Effect of Change of Concentration

The increase in the concentration of any of the reactants shifts the equilibrium towards the forward direction. The increase in the concentration of any of the products shifts the equilibrium towards the backward direction.

Consider the general reaction, \({\text{A + B}} \rightleftharpoons {\text{C + D}}\)

If more reactant \({\text{A}}\) or \({\text{B}}\) is added to the reaction in equilibrium, then according to Le Chatelier’s principle, the effect will decrease the concentration of \({\text{A}}\) or \({\text{B}}\) Therefore, the equilibrium shifts in the forward direction. Similarly, the impact of adding more of products \({\text{C}}\) or \({\text{D}}\) to the reaction in equilibrium will shift the equilibrium in the backward direction; hence the equilibrium is re-established after some time.

Example: The reaction between yellow-coloured ferric nitrate and colourless potassium thiocyanate forms a red-coloured iron thiocyanate complex.

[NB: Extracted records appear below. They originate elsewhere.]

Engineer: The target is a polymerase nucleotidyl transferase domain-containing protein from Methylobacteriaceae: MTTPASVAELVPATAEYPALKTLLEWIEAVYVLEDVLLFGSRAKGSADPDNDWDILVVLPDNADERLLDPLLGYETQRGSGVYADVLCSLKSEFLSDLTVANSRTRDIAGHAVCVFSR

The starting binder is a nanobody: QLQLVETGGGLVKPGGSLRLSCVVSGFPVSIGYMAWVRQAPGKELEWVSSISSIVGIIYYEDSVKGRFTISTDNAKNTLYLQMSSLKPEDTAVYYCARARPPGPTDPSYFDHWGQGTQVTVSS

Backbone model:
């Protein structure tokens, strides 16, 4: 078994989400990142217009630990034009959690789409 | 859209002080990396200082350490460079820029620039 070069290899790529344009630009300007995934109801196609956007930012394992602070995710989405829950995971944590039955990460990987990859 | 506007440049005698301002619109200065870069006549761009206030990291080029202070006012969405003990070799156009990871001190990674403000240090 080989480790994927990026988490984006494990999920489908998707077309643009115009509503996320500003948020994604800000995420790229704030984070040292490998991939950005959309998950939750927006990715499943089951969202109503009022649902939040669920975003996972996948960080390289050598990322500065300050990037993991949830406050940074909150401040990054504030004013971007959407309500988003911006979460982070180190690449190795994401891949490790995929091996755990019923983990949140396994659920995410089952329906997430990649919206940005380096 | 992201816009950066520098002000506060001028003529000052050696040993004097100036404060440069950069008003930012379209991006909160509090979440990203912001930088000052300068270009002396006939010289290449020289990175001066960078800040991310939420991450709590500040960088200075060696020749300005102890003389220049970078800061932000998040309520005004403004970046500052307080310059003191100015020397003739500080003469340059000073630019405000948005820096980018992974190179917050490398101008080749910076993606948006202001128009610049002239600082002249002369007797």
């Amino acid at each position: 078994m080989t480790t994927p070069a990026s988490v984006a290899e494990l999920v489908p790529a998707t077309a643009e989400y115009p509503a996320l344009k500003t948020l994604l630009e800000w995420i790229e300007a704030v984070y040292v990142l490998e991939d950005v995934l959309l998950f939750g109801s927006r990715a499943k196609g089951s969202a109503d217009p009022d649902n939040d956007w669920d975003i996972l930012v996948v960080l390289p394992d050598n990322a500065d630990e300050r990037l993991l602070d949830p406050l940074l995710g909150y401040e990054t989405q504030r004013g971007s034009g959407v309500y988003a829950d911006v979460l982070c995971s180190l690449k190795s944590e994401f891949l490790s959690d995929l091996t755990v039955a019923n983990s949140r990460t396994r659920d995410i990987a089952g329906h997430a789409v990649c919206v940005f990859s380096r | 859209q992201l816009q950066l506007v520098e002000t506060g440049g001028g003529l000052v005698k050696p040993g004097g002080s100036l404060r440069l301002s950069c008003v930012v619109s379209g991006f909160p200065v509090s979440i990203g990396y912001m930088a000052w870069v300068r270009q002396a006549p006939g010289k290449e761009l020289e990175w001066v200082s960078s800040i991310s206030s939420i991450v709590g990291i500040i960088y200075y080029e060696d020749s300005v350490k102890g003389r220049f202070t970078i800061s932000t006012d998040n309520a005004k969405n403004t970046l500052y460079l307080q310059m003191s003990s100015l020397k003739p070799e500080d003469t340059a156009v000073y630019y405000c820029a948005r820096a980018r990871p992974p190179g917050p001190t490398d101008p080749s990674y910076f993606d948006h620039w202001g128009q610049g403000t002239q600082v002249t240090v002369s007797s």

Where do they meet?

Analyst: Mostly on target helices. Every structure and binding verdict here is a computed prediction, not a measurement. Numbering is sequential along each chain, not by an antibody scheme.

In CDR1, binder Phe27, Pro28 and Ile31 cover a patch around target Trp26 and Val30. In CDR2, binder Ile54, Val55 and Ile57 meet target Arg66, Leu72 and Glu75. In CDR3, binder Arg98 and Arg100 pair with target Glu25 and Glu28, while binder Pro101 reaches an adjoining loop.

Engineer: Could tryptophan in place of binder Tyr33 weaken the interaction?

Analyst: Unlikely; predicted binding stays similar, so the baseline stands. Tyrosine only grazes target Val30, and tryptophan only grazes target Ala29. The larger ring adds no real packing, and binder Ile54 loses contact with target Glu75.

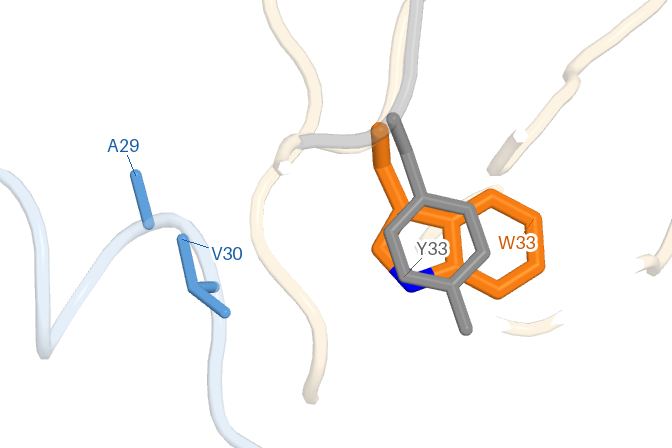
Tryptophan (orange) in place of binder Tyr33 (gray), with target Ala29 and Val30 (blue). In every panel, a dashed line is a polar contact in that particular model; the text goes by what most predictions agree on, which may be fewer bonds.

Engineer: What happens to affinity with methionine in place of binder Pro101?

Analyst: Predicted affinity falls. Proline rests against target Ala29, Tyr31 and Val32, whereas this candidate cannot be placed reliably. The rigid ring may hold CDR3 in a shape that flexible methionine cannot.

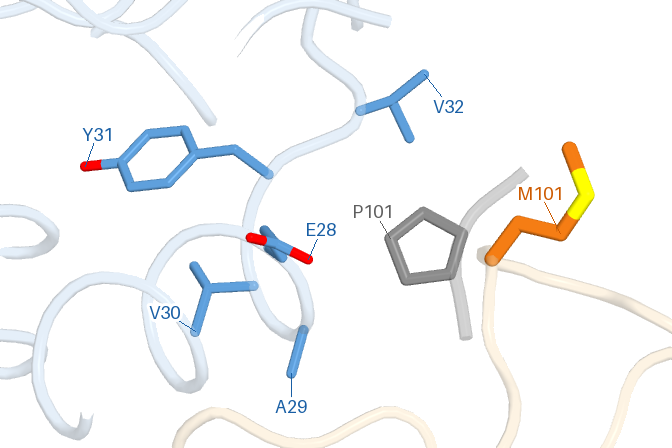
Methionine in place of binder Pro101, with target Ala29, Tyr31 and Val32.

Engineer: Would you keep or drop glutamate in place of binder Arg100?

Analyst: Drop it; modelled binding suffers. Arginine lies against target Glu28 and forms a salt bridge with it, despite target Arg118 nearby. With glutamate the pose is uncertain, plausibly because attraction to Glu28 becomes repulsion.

\({\text{F}}{{\text{e}}^{{\text{3 + }}}}\left( {{\text{aq}}} \right){\text{ + SC}}{{\text{N}}^{\text{-}}}\left( {{\text{aq}}} \right) \rightleftharpoons {\left[ {{\text{Fe}}\left( {{\text{SCN}}} \right)} \right]^{{\text{2 + }}}}\left( {{\text{aq}}} \right)\)

By adding a small amount of ferric chloride to the equilibrium mixture, the intensity of the red colour will increase. This indicates that ferric ion has combined with thiocyanate ions to give iron thiocyanate complex, and equilibrium has shifted to the right. On adding iron thiocyanate, the intensity of the colour decreases indicating the equilibrium is shifted to the left.

Effect of Change of Temperature

The equilibrium of exothermic and endothermic reactions can be altered by changing the temperature. Exothermic reactions are favoured by low temperature, whereas endothermic reactions are favoured by high temperature. On the altering temperature, if the forward reaction is exothermic, the backward reaction will be endothermic and vice versa.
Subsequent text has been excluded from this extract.